Обернулся — и обомлел. Изо всех ужасных впечатлений последнего времени, когда приходилось иногда карабкаться наверх буквально по трупам, одним из самых сильных потрясений было знакомство именно с этим человеком, который возник рядом, как черт из табакерки, материализовался из солнечного луча. Ничего удивительного, он и не на такое способен.
В честной, открытой людям жизни Жирова все же имелось одно маленькое темное пятнышко, которое он тщательно скрывал: он был штатным осведомителем спецорганов, каких точно, и сам не знал, хотя догадывался. Лет десять назад, вскоре после того, как он публично отрекся от батюшки Ленина, он получил повестку в налоговую инспекцию. Пошел туда со смешанным чувством тревоги и возмущения. Опасаться, в сущности, было нечего: официально он жил на небогатую секретарскую зарплату, а что до остального… В назначенном кабинете его принял вот этот человек, тогда еще совсем сопливый юнец лет двадцати пяти, и Жиров быстро разобрался, что никакой это не налоговый инспектор, а представитель служб, которыми на Руси издревле пугают младенцев. Это было еще непонятнее. Карательные органы, начиная с правления Хрущева, как правило, работали в тесном контакте с партийным руководством, во всяком случае не самовольничали. Сопляк (назвавшийся Иваном Ивановичем, настоящего его имени Жиров до сих пор не знал) начал разговор за здравие, а кончил за упокой. Сперва пытался подольститься к Жирову, упомянул о его всем известных заслугах, намекнул, что и он, Иван Иванович, вполне разделяет его нынешнее прозрение, извинялся за то, что пришлось потревожить, вызывать повесткой, но конспирация якобы имеет в таких делах первостепенное значение, и Жиров, стыдно вспомнить, клюнул на эти дешевые пируэты. Он позволил себе вольное замечание, барственным тоном заявив, что вряд ли у них могут быть какие-то общие дела.

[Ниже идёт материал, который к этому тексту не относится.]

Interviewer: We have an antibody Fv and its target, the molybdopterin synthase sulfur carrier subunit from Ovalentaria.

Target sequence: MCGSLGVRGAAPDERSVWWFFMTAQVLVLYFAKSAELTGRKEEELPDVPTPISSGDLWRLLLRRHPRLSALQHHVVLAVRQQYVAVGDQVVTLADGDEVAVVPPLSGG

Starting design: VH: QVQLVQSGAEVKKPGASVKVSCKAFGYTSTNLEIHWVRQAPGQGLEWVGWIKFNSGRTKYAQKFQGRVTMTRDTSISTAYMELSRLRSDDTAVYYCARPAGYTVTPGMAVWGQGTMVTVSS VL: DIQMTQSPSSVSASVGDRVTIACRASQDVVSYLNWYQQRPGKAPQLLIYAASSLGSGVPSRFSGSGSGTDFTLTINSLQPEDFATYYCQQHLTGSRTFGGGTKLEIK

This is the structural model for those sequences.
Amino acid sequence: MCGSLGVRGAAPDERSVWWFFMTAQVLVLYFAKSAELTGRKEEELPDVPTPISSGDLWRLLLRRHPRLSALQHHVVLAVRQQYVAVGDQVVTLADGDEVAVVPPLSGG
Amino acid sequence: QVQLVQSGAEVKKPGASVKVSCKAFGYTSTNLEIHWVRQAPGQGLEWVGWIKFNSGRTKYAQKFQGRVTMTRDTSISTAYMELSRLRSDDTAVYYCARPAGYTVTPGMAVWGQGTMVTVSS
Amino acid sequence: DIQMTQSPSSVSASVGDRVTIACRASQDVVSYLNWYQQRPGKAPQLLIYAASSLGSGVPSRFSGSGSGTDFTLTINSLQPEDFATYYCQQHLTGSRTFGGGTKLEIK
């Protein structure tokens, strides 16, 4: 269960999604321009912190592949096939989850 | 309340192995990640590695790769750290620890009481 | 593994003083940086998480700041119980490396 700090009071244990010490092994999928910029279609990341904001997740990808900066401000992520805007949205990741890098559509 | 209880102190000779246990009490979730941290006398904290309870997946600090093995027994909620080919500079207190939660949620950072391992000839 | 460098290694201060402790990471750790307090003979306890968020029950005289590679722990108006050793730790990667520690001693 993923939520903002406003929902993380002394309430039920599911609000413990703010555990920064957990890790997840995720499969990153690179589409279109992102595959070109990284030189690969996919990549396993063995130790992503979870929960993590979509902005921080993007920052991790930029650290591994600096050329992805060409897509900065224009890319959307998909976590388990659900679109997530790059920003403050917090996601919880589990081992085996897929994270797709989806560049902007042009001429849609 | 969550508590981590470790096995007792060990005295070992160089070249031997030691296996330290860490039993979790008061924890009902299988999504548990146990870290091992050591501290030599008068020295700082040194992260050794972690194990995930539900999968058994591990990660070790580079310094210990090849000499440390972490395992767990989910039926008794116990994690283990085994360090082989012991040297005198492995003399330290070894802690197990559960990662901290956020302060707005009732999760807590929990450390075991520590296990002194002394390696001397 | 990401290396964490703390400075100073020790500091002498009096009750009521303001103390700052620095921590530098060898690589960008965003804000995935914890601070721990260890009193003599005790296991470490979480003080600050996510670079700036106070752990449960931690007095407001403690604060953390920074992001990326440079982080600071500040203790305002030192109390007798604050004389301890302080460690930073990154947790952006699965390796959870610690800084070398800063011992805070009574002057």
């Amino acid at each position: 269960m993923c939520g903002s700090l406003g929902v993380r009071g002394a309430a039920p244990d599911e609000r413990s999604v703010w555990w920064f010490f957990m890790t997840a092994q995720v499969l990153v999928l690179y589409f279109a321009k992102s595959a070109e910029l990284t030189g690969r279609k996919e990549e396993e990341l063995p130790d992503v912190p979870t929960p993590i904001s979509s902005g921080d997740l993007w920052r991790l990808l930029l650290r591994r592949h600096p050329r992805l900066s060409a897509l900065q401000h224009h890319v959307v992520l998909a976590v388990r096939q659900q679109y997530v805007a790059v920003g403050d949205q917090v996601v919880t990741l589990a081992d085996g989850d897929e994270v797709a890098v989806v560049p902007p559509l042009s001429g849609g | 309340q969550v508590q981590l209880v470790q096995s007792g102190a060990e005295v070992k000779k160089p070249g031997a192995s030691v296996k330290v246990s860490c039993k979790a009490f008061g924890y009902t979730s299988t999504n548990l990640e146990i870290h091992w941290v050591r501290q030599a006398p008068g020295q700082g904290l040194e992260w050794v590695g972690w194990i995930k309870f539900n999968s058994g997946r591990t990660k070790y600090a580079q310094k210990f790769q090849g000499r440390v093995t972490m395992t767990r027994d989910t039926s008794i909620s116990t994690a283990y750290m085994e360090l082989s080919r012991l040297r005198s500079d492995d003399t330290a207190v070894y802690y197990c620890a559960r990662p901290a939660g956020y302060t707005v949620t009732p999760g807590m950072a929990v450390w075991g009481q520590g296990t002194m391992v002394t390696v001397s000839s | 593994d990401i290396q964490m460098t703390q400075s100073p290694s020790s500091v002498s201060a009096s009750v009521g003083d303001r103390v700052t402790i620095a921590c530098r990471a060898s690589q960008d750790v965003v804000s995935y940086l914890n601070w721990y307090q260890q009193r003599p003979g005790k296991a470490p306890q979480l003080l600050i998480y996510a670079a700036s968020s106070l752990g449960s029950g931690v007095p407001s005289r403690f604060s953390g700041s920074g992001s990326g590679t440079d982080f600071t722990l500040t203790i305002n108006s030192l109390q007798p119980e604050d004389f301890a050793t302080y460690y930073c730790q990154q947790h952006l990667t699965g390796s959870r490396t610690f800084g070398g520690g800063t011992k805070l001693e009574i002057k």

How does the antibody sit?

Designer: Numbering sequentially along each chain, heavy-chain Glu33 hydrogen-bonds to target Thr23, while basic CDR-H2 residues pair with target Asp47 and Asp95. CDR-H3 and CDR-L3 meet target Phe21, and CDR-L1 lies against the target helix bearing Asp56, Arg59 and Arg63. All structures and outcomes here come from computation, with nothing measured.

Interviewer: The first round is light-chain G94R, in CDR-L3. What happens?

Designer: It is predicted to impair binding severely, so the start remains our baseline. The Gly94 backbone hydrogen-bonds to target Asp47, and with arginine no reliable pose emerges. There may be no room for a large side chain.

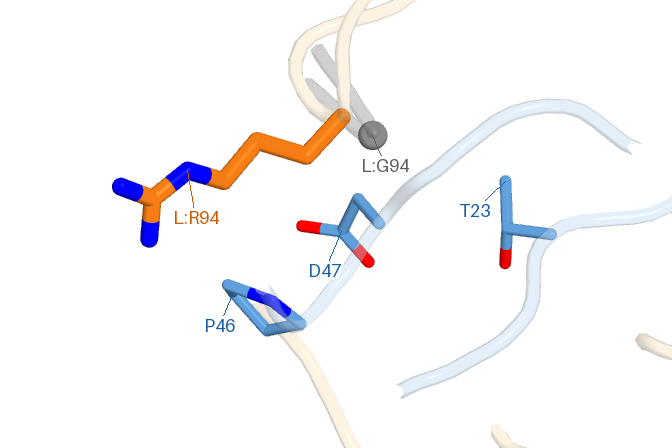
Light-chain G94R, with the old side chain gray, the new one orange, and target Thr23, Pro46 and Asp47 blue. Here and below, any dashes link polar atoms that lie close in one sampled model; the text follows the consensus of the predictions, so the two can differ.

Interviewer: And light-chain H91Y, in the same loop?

После этих слов юноша резко переменился, превратясь из любезного, заискивающего клерка в истукана с оловянными глазами. Он крепко взял многоопытного Жирова в оборот и справился с ним шутя. Впоследствии, анализируя встречу, Игнат Кутуевич так и не смог понять, почему так быстро сдался. Поймал его щучонок на сущем пустяке, то есть, возможно, на ту пору это не казалось таким уж пустяком, но теперь смешно даже вспомнить: крупная партия медикаментов из Индии ушла налево и истукан предъявил доказательства, что Жиров в этом замешан. Жиров возмутился:
— Но это же чистая липа, молодой человек!
— Ах липа?! — молодой человек наклонился к нему и вкрадчиво добавил: — А трупик ребенка в подвале многоэтажки в Чертанове — тоже липа?
И сунул под нос какую-то бумагу с грифом: акт судебной экспертизы.
На этом трупике, к коему Игнат Кутуевич не имел ни малейшего отношения, он и сломался. Да еще ошеломил целый ворох коричневых искр, сыпанувший из отчаянных глаз провокатора.
— Липа или не липа, — добродушно усмехнулся Иван Иванович, — сидеть вам, многоуважаемый Кутуевич, не менее десяти лет. Вы же знаете, как это делается.
Жиров ему поверил. Да и как не поверить. Он действительно знал, как это делается. Если кто-то из влиятельных чинов покатил на него бочку, а иначе происходящее не объяснить, то теперь она сама по себе не остановится. В то время он еще не раздвоился и не помнил, что уже отмотал срок, поэтому перспектива оказаться, хоть ненадолго, под следствием, привела его в ужас.
— Что вы от меня хотите?
— Это вербовка, — пояснил истукан. — Обыкновенная вербовка, не волнуйтесь.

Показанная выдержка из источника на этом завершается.